**What the exercise asks**
Give back exactly the stretch of data below from the line holding "Valine 98 to glutamate, with" through the line holding "Arginine 54 to glycine removed", both ends included, and leave the remaining lines out.

(Data excerpts)
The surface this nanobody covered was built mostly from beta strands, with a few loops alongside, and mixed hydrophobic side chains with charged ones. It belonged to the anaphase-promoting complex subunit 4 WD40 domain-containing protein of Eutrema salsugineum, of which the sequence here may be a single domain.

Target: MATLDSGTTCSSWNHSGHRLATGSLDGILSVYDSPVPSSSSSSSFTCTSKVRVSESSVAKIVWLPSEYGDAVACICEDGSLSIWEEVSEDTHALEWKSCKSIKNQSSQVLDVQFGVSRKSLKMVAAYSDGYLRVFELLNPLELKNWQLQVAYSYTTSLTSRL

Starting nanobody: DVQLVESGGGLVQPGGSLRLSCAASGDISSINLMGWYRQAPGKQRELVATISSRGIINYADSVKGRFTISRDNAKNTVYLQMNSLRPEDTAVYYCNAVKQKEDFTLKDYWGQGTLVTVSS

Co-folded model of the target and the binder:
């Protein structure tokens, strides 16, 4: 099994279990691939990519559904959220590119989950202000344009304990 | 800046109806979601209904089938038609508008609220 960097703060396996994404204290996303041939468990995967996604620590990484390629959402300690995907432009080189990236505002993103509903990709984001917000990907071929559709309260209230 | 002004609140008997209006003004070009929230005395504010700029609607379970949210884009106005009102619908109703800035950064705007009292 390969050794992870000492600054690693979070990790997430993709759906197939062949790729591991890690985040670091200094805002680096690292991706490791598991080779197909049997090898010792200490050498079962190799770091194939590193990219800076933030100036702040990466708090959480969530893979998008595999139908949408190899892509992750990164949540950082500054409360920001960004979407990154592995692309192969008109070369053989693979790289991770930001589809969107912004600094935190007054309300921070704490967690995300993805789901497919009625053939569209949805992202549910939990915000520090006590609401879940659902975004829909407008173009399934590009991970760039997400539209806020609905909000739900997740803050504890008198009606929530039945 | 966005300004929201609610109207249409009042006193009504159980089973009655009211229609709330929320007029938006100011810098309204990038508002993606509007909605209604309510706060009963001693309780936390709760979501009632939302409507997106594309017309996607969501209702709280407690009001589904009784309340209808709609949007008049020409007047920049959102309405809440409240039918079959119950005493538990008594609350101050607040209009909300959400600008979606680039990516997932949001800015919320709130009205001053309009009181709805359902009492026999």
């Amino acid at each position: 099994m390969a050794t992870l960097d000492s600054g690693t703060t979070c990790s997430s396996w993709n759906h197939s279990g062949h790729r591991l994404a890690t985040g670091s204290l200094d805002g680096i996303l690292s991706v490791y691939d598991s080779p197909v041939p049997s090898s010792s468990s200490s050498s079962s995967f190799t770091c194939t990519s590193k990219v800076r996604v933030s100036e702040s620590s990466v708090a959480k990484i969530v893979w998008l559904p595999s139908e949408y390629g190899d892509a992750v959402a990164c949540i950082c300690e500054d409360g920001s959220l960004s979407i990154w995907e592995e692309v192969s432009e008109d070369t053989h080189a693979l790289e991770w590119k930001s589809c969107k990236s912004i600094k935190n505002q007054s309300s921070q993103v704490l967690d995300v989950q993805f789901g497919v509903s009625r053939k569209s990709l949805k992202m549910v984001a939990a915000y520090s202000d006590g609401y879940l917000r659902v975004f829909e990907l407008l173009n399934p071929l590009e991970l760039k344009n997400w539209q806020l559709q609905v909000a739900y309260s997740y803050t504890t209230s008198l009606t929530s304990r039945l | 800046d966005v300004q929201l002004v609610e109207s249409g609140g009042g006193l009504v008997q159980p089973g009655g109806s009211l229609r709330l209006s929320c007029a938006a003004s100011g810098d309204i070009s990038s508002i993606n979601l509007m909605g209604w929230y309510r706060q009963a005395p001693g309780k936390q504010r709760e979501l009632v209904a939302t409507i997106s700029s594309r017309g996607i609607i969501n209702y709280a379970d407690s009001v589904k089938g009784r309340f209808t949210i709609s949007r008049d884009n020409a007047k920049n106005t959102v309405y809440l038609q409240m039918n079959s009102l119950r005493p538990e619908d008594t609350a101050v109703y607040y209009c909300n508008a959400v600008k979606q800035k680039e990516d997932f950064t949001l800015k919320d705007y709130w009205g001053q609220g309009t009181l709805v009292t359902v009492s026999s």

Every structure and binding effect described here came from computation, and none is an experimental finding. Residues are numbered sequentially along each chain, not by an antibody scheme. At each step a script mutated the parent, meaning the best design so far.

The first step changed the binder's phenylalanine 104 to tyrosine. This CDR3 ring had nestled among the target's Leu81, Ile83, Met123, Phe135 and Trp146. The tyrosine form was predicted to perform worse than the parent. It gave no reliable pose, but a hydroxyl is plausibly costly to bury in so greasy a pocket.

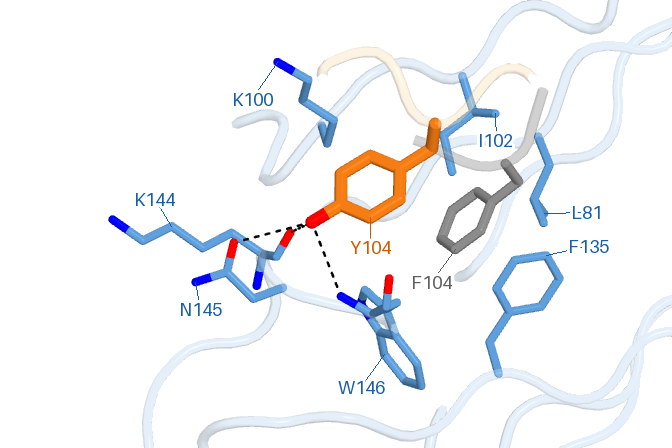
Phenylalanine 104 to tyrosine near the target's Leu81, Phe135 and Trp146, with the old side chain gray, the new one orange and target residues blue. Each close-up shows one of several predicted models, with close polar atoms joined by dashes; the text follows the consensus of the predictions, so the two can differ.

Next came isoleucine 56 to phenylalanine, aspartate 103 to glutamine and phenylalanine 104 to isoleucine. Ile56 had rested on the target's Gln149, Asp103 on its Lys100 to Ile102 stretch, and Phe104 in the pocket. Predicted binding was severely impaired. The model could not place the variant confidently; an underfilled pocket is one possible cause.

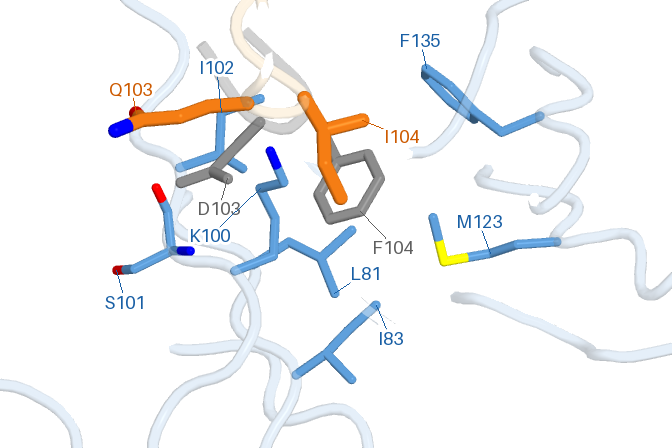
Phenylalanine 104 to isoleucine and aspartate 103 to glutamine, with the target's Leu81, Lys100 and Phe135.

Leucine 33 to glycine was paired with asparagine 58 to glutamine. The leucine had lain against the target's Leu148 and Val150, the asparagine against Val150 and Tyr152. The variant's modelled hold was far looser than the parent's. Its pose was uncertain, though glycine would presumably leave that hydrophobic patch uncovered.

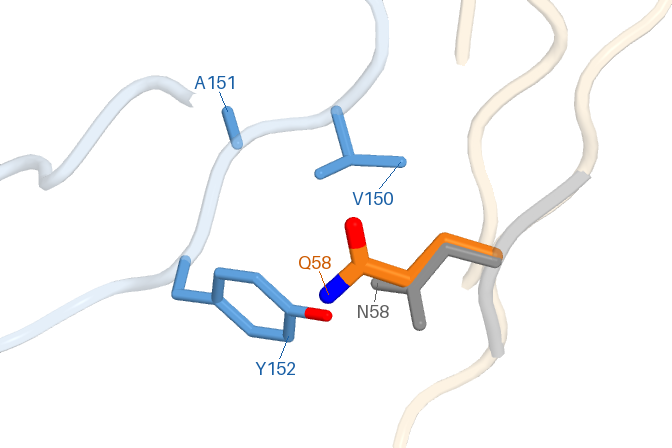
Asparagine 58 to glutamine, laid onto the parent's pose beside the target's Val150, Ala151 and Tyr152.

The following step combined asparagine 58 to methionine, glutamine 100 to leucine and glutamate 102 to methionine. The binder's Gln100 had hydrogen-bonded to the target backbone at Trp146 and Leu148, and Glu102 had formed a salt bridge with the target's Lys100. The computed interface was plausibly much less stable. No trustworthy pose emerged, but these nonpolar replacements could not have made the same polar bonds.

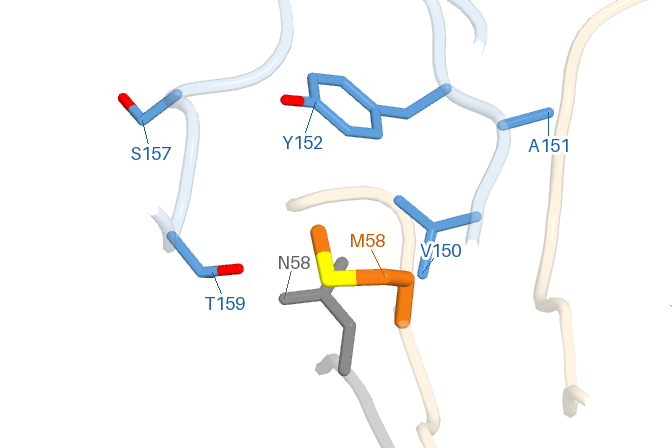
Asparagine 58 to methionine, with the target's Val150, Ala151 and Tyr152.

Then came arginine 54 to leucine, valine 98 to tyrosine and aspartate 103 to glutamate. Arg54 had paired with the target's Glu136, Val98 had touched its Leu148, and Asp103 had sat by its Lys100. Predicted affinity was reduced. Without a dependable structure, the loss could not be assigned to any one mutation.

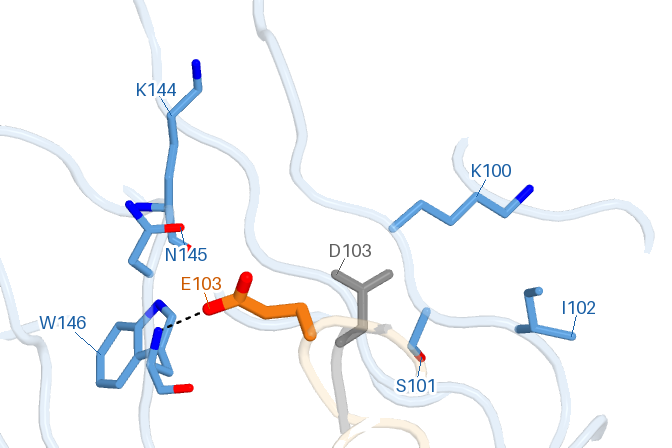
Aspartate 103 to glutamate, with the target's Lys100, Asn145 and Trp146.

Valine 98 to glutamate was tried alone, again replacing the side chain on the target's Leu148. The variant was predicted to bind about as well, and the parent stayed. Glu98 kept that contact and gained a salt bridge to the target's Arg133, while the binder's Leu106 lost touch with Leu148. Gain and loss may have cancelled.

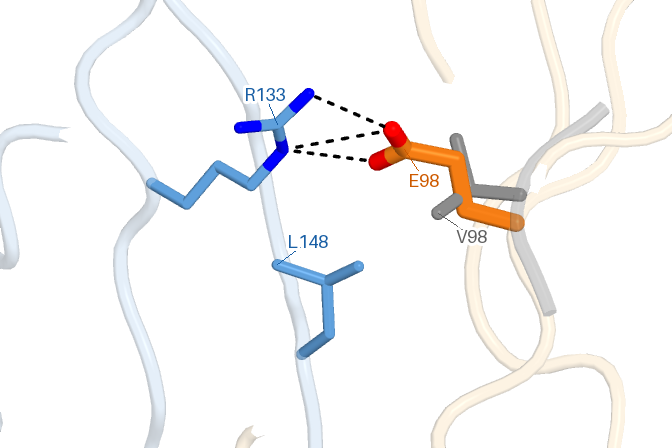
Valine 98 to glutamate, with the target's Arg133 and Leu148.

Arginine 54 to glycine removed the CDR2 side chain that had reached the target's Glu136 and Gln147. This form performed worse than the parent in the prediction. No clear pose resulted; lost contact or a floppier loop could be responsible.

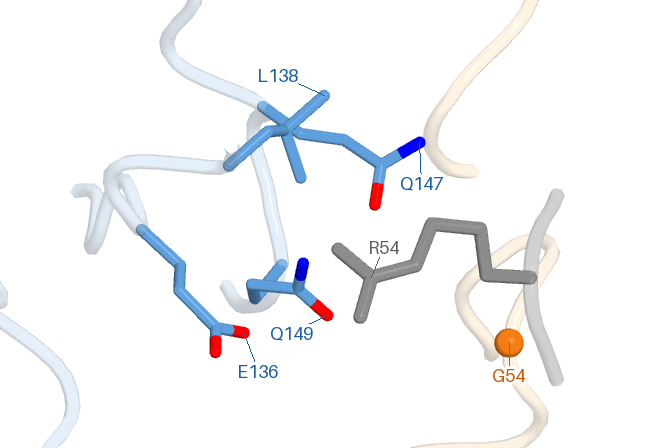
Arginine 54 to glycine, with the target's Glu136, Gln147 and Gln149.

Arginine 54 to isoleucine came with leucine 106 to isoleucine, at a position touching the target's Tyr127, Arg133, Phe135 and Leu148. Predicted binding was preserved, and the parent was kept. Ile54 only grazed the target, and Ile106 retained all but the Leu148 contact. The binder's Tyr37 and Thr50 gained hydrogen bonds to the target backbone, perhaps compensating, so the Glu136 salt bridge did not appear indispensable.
...
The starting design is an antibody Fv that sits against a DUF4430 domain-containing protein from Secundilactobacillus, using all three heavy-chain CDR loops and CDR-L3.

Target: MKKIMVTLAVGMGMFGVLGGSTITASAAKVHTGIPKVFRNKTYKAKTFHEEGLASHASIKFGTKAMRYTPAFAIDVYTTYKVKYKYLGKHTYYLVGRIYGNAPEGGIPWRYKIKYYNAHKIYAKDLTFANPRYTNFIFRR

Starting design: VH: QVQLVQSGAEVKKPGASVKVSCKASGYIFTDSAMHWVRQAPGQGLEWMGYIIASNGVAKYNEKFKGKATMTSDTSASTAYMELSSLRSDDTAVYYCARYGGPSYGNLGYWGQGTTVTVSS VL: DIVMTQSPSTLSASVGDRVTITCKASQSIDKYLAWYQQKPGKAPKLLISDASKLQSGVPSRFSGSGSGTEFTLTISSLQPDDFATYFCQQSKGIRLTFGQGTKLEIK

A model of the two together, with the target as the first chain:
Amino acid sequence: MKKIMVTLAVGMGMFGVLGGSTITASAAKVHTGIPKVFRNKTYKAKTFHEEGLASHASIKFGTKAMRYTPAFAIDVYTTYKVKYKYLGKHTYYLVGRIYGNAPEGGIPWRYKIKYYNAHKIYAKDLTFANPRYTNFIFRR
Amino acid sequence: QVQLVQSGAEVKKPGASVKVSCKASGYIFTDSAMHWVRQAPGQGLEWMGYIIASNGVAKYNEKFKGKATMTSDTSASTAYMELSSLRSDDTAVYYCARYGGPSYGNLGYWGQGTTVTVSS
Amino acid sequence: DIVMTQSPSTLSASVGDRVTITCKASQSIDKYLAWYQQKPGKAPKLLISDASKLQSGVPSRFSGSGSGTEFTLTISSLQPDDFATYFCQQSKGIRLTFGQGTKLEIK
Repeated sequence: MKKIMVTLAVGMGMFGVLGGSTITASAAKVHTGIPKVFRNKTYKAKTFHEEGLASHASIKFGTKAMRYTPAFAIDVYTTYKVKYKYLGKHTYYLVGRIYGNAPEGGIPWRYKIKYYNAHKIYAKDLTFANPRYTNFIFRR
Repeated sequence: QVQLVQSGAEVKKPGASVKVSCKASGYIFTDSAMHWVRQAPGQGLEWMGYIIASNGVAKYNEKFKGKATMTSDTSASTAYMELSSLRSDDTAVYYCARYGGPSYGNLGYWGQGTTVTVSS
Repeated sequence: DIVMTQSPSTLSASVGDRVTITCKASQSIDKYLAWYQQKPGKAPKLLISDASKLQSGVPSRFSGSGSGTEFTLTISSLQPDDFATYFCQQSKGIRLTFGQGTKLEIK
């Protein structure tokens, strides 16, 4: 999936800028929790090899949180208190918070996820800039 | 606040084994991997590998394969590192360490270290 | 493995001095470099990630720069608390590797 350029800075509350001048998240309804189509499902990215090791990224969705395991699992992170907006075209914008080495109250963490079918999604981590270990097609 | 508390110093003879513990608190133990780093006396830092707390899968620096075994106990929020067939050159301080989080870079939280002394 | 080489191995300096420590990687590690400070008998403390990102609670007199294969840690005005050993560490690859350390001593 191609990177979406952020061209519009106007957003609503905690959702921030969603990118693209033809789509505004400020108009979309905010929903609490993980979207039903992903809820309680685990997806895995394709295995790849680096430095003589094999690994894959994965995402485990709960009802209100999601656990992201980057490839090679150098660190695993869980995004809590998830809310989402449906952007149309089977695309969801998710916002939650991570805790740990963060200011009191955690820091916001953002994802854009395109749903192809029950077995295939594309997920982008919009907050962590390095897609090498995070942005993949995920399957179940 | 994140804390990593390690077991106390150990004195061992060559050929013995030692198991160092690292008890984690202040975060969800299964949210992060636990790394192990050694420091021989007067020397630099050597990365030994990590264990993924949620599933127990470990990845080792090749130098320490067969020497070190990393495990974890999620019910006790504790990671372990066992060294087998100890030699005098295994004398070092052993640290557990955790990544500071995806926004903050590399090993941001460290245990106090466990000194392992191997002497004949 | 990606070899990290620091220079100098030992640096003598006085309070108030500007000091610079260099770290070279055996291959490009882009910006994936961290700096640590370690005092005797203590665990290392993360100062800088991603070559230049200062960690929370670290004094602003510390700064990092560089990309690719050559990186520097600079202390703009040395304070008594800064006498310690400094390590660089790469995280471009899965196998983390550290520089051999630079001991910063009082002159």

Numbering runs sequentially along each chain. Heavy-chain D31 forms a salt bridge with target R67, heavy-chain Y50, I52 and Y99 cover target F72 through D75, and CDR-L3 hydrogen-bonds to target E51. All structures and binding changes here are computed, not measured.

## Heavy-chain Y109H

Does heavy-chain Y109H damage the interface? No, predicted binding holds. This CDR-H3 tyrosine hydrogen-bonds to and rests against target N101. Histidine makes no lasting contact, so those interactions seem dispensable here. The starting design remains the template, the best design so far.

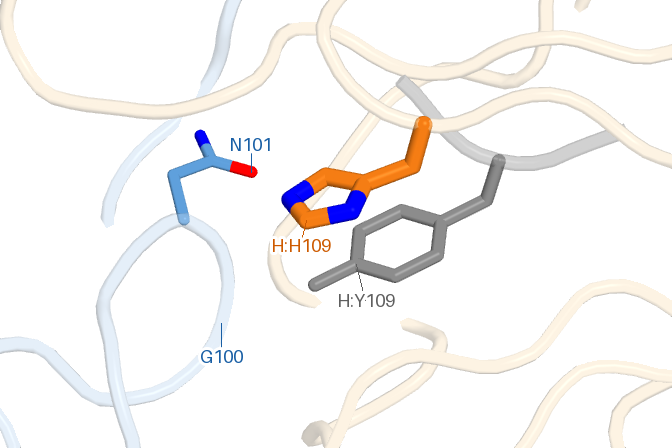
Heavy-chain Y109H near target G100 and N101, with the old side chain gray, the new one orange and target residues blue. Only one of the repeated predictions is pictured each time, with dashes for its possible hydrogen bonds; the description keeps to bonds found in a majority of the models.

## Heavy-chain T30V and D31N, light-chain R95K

**Problem solution**
Valine 98 to glutamate, with the target's Arg133 and Leu148.

Arginine 54 to glycine removed the CDR2 side chain that had reached the target's Glu136 and Gln147. This form performed worse than the parent in the prediction. No clear pose resulted; lost contact or a floppier loop could be responsible.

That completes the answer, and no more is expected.